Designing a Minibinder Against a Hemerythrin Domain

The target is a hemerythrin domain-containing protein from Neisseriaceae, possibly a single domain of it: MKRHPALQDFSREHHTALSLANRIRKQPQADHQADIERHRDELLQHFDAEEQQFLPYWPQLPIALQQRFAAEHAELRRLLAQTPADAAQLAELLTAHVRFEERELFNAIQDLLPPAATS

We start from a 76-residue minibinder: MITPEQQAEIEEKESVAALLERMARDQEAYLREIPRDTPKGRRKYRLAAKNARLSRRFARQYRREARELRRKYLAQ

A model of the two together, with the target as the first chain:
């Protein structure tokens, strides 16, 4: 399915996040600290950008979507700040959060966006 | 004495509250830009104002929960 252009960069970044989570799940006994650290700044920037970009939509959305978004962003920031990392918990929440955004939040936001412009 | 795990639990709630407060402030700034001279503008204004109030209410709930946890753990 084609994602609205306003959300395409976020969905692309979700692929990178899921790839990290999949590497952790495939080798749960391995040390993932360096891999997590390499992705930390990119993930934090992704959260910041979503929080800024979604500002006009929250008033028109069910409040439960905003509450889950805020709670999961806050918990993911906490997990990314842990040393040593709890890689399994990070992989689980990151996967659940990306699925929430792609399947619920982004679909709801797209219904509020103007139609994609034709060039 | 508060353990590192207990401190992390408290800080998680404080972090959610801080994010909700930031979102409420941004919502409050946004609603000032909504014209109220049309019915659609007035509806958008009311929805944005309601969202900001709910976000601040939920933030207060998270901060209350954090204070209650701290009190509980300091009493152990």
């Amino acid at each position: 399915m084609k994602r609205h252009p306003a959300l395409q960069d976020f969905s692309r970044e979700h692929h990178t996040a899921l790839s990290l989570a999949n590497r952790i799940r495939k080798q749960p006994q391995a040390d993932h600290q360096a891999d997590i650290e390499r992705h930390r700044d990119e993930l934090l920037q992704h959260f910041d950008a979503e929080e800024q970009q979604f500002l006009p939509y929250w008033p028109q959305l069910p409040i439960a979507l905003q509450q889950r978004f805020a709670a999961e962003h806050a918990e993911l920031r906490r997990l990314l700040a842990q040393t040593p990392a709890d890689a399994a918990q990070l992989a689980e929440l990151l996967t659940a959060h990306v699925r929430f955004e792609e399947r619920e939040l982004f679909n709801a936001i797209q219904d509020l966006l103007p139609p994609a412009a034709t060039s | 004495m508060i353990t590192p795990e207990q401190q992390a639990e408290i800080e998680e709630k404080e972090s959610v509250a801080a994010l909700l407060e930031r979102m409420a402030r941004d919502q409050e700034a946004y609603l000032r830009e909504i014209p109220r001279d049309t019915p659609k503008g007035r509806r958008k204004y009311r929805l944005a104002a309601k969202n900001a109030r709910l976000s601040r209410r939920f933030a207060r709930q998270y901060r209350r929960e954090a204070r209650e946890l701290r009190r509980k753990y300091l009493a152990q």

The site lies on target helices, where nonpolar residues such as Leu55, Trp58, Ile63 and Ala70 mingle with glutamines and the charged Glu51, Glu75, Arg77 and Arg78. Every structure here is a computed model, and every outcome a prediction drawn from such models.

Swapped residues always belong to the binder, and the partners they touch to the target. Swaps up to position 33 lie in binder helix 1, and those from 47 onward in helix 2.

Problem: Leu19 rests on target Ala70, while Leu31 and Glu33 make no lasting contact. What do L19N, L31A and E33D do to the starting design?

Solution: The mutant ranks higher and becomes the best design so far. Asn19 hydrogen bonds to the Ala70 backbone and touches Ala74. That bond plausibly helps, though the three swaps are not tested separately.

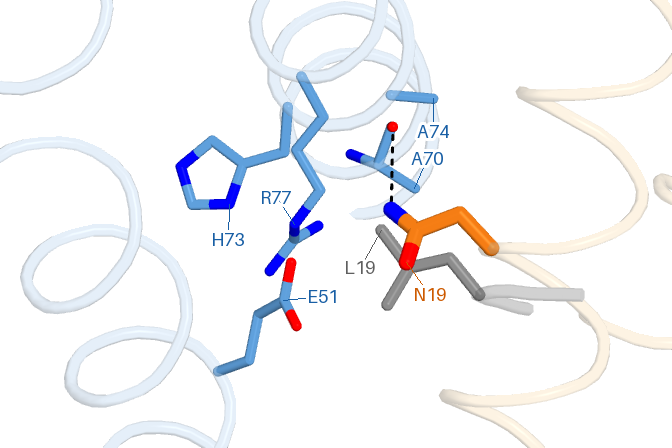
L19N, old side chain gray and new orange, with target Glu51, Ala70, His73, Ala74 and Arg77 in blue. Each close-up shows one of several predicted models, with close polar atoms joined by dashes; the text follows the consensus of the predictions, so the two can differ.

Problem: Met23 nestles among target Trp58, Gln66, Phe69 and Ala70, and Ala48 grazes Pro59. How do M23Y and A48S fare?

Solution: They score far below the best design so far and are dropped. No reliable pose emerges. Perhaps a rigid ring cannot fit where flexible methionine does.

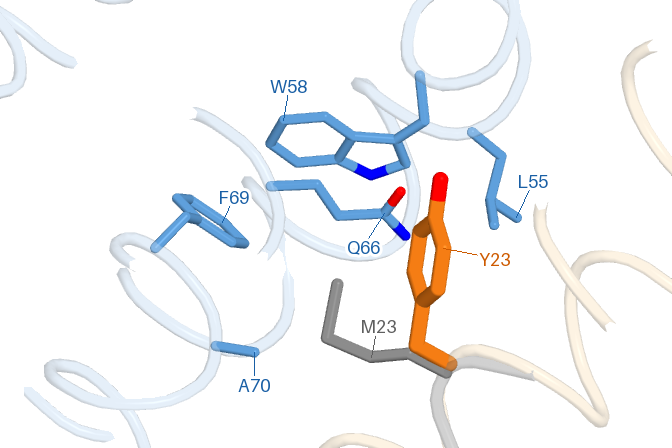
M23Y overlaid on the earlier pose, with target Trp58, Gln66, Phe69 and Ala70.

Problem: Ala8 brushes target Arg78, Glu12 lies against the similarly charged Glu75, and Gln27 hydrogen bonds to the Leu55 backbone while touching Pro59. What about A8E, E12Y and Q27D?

========

» **What you have to do**: Among the lines above, find the one with "Swapped residues always" and the one with "Solution: The mutant". Quote both and everything between them, exactly.

» **Expected output**:
Swapped residues always belong to the binder, and the partners they touch to the target. Swaps up to position 33 lie in binder helix 1, and those from 47 onward in helix 2.

Problem: Leu19 rests on target Ala70, while Leu31 and Glu33 make no lasting contact. What do L19N, L31A and E33D do to the starting design?

Solution: The mutant ranks higher and becomes the best design so far. Asn19 hydrogen bonds to the Ala70 backbone and touches Ala74. That bond plausibly helps, though the three swaps are not tested separately.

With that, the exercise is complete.